Work item: Within the entries underneath, how many lines include the string "site"? State only the number.
**** Records provided ****
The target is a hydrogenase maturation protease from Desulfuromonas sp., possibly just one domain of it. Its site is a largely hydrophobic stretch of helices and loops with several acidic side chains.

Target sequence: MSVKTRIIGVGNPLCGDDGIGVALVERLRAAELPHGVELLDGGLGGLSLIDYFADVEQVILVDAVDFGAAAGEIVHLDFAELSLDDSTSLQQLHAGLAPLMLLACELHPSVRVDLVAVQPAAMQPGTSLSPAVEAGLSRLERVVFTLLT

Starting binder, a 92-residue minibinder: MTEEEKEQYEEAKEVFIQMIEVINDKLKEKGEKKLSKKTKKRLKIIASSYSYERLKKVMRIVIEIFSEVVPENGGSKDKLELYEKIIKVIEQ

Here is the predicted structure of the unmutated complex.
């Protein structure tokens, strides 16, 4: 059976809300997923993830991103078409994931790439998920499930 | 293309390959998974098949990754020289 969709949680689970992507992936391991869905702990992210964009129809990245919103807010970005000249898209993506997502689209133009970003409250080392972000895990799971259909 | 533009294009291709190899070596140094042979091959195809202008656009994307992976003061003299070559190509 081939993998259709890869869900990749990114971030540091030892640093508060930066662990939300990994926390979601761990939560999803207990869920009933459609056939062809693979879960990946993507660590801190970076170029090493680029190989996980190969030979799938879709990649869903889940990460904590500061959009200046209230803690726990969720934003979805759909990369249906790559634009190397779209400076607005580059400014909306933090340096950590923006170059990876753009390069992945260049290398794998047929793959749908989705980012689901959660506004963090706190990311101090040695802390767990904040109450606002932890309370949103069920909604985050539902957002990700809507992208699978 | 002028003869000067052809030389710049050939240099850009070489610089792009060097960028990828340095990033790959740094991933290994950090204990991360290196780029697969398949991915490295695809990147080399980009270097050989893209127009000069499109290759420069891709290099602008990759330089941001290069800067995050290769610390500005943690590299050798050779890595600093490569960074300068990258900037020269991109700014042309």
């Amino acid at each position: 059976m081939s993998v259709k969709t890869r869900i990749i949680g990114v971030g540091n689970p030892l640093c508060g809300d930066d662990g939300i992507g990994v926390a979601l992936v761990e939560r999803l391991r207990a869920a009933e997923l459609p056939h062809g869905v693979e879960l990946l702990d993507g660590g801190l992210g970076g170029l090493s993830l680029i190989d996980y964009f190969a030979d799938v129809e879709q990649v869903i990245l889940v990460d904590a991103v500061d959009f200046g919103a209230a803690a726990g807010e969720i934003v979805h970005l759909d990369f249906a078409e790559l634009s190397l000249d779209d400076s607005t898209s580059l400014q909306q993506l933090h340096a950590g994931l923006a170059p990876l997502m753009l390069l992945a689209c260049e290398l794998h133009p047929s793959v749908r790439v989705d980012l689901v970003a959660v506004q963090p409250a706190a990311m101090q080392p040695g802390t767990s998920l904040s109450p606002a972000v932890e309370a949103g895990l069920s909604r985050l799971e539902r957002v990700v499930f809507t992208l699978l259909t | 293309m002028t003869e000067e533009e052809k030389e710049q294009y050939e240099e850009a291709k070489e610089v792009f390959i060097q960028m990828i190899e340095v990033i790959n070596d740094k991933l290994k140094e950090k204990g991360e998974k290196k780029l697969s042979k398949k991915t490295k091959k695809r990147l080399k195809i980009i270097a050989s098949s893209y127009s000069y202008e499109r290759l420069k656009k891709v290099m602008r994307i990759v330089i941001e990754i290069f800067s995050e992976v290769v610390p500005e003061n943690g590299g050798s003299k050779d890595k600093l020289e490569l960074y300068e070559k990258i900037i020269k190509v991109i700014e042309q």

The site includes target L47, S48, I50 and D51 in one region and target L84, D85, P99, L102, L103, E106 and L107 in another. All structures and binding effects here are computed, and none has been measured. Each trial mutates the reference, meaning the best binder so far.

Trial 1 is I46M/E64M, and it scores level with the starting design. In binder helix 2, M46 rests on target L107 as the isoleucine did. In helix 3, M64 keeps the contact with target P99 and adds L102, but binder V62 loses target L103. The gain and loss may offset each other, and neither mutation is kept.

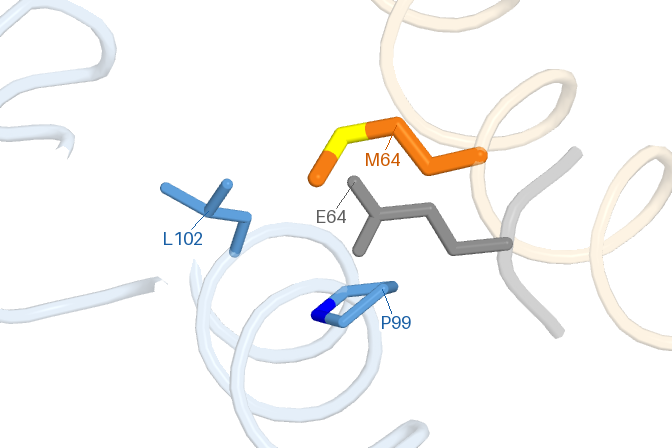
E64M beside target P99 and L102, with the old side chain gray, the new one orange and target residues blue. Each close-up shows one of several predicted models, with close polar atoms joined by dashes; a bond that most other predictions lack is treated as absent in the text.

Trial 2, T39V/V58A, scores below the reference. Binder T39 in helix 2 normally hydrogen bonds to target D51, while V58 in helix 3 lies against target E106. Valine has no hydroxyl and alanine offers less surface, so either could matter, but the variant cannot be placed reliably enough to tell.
****
Output: 2